2018年11月16日下午,北京后圆恩寺胡同一家书店内,“三一学者”分享会正在进行。陕西师范大学试验经济研究所(CEEE)博士后、“三一学者”、“看清未来”项目负责人关宏宇,以上述例子开启了她的分享,并向听众抛出了两个问题:“农村孩子们没有新篮球玩”,是一个真实的社会问题吗? “帮一点算一点”的做法,是否真能解决问题?
“三一学者”关宏宇
分享会现场的听众来自全国各地,其中不乏自掏腰包赶来北京参加分享会的公益人。大家略带错愕地沉浸在对这两个问题的思考中——他们从来没有这样想过问题,有的人面露疑惑,有的人窃窃讨论起来。
关宏宇继续讲道:“我们始终非常强调用科学的精神和力量来做公益。这种理念,我们称之为科学公益。科学公益一定是以社会问题作为导向,它要从识别一个真的社会问题开始,通过实证研究,提出解决方案并根据方案做出行动,最后用一环又一环的影响评估,找到最恰当的办法。这个办法不仅有效,而且可复制、可推广、可持续。”
“科学公益一定是聚焦‘真问题’的”
2012年9月,CEEE启动了“看清未来”项目。从陕西省、甘肃省随机抽取252所小学的19997名学生展开基线调查和视力测试,结果显示,全部样本学生的平均近视率为24%。
这种现象是否为甘肃、陕西特有?关宏宇他们在上海打工子弟学校、广州北部农村地区等四个样本地区做了大规模样本视力筛查,发现这些地区的小学生近视率基本都超过20%。
关宏宇他们还发现,仅有17%农村近视孩子配戴了眼睛,中国农村约有3000万孩子的视力需要矫正,平均来说,大约每3个农村孩子就有一个是近视。
“在这里,我们遇到了第一个要做出判断的问题:农村孩子存在较为普遍的近视,这里面的真问题到底是什么?是‘农村孩子视力不好’?还是‘农村近视孩子的视力未得到矫正’?”关宏宇引导大家思考道,“而我们关注农村孩子视力不佳的目的是什么,仅仅是为了做研究?当然不是。我们是希望让他们看得清楚,希望农村学生不要因为未矫正的视力问题而影响学业表现甚至是未来发展。这才是我们的目标。”关宏宇说。
事实上,针对近视问题,最简单有效的方法,就是给孩子们配戴合适的近视眼镜,一秒钟解决眼睛看不清的问题。

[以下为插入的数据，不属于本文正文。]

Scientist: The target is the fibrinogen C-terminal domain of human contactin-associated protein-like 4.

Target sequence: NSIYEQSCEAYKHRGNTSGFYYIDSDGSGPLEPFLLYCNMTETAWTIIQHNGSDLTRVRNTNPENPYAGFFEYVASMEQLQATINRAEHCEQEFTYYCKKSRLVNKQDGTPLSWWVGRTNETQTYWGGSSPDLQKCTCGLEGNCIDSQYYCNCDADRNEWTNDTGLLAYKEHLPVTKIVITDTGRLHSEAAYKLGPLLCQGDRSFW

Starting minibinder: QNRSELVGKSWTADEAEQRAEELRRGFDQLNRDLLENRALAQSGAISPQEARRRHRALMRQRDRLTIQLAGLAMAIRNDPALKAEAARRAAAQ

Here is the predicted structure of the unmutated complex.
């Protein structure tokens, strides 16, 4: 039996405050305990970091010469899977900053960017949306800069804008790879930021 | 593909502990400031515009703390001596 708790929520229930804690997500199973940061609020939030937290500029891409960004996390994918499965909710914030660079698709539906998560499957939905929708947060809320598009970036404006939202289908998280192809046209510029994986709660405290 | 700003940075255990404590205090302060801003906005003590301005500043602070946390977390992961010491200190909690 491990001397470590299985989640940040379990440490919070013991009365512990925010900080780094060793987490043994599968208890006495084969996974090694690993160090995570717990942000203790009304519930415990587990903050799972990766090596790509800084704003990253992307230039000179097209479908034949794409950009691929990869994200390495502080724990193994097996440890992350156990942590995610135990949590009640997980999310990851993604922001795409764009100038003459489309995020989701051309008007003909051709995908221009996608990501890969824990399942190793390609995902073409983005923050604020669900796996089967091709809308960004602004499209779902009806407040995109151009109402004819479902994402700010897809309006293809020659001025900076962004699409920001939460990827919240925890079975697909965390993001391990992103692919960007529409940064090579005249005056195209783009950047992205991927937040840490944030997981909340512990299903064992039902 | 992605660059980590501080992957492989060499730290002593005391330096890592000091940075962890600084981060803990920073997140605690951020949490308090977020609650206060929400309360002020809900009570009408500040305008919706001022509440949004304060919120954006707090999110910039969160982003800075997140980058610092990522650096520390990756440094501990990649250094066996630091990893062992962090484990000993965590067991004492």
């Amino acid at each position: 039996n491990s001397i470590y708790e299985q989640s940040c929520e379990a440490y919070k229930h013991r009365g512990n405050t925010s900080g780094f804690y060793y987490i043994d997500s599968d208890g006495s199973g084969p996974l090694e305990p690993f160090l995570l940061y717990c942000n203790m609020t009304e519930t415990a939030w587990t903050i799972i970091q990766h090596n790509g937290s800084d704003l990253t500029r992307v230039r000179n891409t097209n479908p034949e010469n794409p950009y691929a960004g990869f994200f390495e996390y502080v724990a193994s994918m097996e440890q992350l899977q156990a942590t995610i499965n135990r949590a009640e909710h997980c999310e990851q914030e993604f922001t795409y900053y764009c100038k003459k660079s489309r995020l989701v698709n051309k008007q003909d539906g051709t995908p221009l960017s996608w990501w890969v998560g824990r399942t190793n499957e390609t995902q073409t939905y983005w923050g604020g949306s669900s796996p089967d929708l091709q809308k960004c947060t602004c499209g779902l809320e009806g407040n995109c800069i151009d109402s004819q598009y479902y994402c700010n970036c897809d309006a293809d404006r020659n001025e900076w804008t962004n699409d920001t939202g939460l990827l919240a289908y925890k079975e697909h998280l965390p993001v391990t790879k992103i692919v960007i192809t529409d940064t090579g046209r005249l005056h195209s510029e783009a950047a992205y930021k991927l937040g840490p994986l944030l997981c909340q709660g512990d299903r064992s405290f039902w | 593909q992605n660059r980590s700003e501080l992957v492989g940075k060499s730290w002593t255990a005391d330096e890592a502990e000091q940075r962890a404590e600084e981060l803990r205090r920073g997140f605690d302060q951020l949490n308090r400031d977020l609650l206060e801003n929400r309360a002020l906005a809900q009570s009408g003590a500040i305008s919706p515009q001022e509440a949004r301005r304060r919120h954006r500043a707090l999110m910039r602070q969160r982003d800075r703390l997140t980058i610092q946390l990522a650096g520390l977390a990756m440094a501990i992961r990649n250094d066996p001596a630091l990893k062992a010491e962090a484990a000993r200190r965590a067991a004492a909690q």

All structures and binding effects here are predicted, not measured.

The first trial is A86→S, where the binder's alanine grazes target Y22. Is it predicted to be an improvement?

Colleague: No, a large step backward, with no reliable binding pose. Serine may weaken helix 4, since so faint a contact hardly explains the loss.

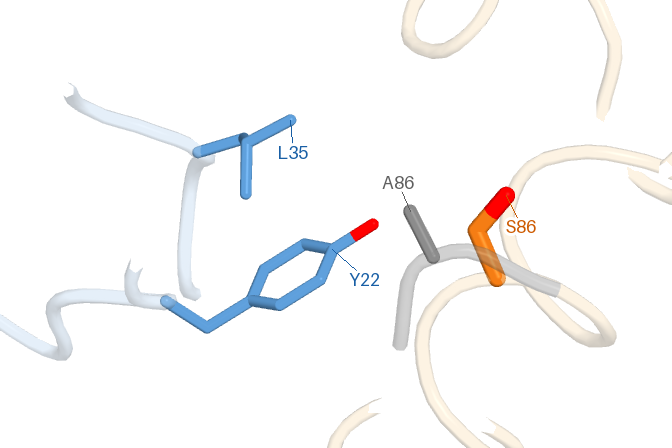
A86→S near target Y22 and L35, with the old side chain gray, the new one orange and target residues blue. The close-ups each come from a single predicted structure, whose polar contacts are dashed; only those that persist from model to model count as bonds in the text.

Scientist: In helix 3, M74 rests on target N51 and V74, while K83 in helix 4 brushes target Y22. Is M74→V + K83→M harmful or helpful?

“眼镜早在800年前就被发明出来了,可是为什么农村依然有这么多孩子没有戴?我们由此聚焦到了农村近视孩子不戴眼镜这个真问题上。”关宏宇说。
真问题的背后,隐藏着多个真实原因,关宏宇他们经过详细的田野调查发现,这些真实原因包括:
孩子们不知道自己近视了,以为世界本就是模糊的;
孩子们知道自己近视,父母亲却因观念问题,反对孩子戴眼镜;
孩子和父母都知道近视了,应该戴眼镜,但是不知道哪里可以配眼镜;
孩子和父母知道近视,想配眼镜,也找到了配眼镜的地方,但是由于这些地方不能提供准确的视力测试,而无法配到度数合适的眼镜;
更有甚者,孩子和父母都知道县城里的医院可以测度数、能配眼镜,但是以为很贵,觉得自己家庭负担不起,所以从来没想过要去配一副眼镜……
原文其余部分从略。